When Armen graduated, he took his biochemistry degree and got an unrelated job at the US Geological Survey in Menlo Park. Soon after he started there, he discovered tha the water there was pure mountain water from the Sierra. Just then he realized that the water he was drinking was from O’Shaugnessy Dam, that project conceived in the wake of the Great San Francisco Fire of 1906 and infamous for having broken the heart of John Muir. He began drinking coke and bottled water. Coworkers would sometimes ask, “why do you drink bottled water when you can drink mountain water from the tap?” Armen didn’t care to sound righteous about it, so he’d say “because I know people who crap in Hetch Hetchy for that very reason,” which was not actually a fact so far as he knew, but he also figured he couldn’t have been the only one to think of such a monkey-wrench prank.
Armen had seen the great pipes of the Hetch Hetchy Aqueduct many times. He sometimes made a point of visiting them, if only to stand there watching them, as if they might speak.
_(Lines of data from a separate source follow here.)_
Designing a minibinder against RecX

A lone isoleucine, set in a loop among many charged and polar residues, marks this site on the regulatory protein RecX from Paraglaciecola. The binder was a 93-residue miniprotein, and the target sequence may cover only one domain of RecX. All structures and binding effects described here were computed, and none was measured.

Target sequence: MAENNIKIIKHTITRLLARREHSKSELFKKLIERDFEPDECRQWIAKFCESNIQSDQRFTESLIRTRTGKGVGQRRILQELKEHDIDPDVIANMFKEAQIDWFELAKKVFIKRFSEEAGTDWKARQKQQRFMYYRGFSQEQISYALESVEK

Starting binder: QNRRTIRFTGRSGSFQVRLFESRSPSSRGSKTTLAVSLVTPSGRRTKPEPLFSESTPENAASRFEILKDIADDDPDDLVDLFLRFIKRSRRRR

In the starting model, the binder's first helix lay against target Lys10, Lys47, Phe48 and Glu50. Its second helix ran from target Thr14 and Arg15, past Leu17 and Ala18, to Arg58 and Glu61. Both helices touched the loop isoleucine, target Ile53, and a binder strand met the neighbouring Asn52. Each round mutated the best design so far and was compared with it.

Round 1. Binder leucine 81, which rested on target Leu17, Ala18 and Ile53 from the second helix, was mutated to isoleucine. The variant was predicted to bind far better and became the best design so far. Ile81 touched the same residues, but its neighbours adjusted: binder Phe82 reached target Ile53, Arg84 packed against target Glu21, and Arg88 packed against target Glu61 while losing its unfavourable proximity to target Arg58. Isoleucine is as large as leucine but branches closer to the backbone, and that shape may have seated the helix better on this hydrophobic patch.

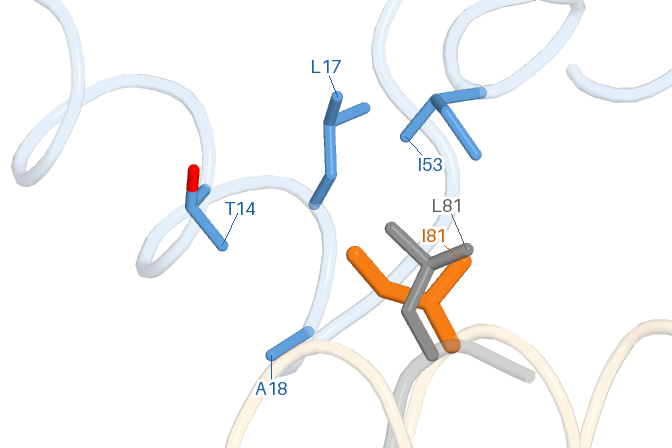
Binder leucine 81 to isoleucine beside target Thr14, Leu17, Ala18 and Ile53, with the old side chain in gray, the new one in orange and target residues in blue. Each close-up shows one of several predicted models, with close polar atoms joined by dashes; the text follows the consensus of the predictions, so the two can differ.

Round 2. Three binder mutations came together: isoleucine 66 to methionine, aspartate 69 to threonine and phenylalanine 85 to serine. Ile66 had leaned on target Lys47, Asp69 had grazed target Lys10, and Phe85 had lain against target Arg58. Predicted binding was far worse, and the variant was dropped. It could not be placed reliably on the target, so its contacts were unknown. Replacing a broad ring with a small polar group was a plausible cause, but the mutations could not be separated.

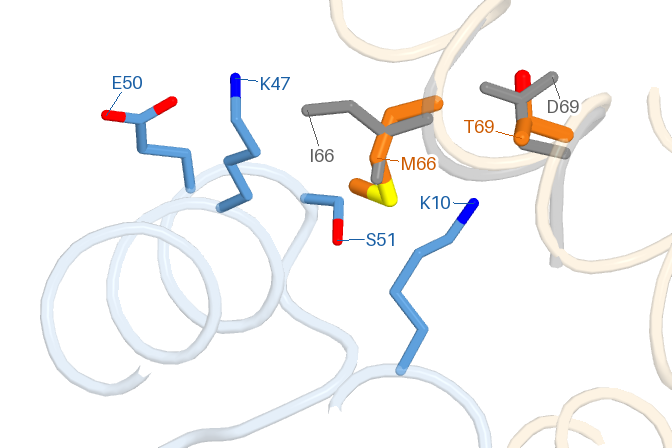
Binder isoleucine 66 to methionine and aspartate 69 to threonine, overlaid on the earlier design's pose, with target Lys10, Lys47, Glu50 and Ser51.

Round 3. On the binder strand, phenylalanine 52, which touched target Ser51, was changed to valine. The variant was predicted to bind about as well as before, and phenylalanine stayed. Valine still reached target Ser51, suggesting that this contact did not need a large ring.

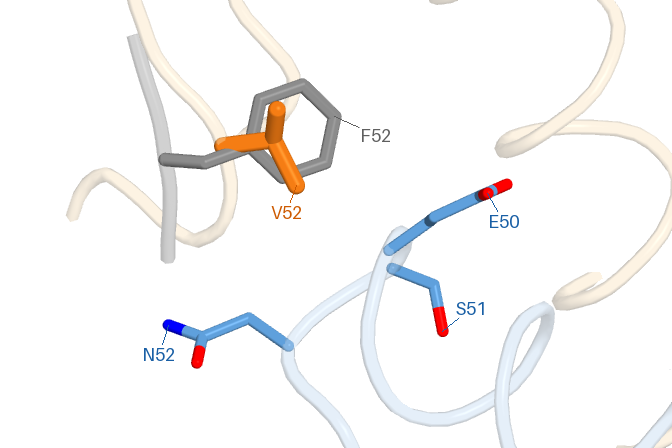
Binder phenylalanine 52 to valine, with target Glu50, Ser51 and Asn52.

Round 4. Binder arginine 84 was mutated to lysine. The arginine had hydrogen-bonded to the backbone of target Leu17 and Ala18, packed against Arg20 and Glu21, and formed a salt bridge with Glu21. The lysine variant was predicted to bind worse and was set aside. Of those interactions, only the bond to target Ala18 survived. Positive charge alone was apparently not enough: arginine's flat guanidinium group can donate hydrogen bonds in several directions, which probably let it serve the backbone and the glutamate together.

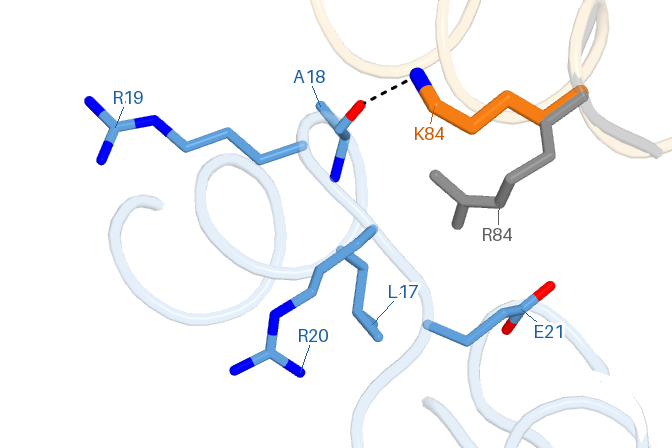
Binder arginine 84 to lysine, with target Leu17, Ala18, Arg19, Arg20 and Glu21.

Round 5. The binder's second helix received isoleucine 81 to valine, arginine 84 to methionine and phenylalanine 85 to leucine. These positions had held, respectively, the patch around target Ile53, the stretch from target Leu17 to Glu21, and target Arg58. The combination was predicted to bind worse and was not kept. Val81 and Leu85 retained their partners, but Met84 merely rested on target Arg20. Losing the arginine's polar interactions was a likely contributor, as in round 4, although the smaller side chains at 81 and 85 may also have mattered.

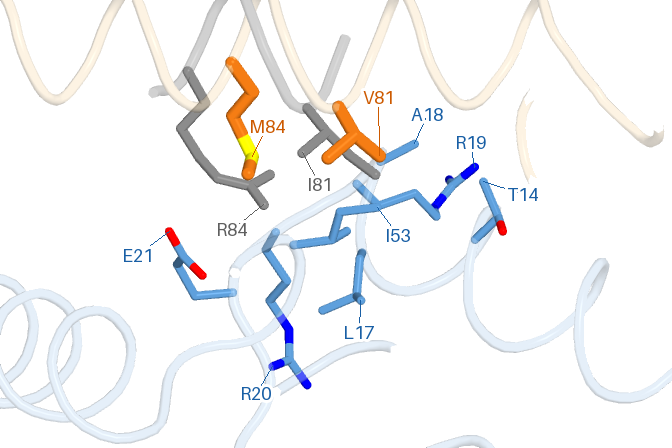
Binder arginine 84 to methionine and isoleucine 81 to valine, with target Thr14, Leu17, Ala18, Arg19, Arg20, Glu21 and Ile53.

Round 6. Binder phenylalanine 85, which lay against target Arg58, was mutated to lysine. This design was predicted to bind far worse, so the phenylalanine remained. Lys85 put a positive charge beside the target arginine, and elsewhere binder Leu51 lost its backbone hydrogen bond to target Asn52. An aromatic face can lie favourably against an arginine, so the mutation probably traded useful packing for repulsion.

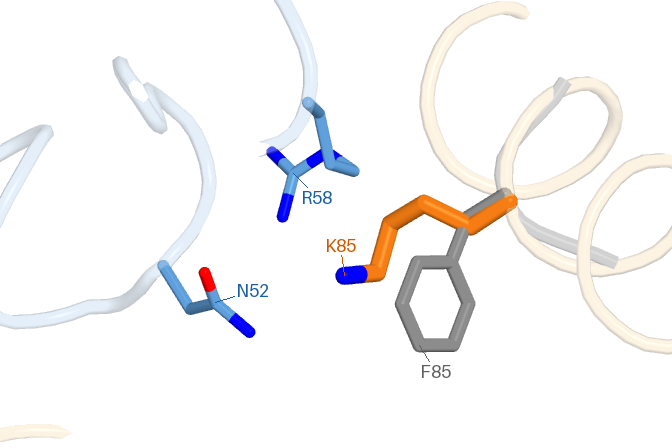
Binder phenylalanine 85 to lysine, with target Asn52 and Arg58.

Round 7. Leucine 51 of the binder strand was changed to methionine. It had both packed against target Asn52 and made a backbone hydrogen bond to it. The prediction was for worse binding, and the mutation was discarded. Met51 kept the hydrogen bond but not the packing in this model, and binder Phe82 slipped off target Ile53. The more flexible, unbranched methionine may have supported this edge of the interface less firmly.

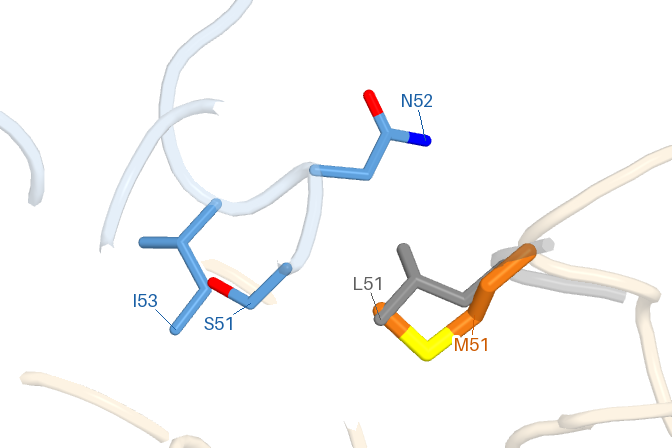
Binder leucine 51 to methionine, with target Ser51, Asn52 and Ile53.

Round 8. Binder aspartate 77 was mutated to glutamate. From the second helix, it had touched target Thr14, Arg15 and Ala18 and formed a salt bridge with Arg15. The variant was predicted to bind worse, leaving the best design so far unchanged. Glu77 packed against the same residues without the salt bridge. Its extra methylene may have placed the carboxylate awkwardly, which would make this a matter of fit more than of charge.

Armen grew restless, living among the sophisticated astroturf liberals of the West Bay. He began to have nightmares about living with vampires. He could have rented a place in Palo Alto to avoid Hetch Hetchy water, but that was all that was different about Palo Alto. He could hardly hide from the vampires there, so he began to look for work elsewhere, and “elsewhere,” in Armen’s heart, would have to be closer to the Range.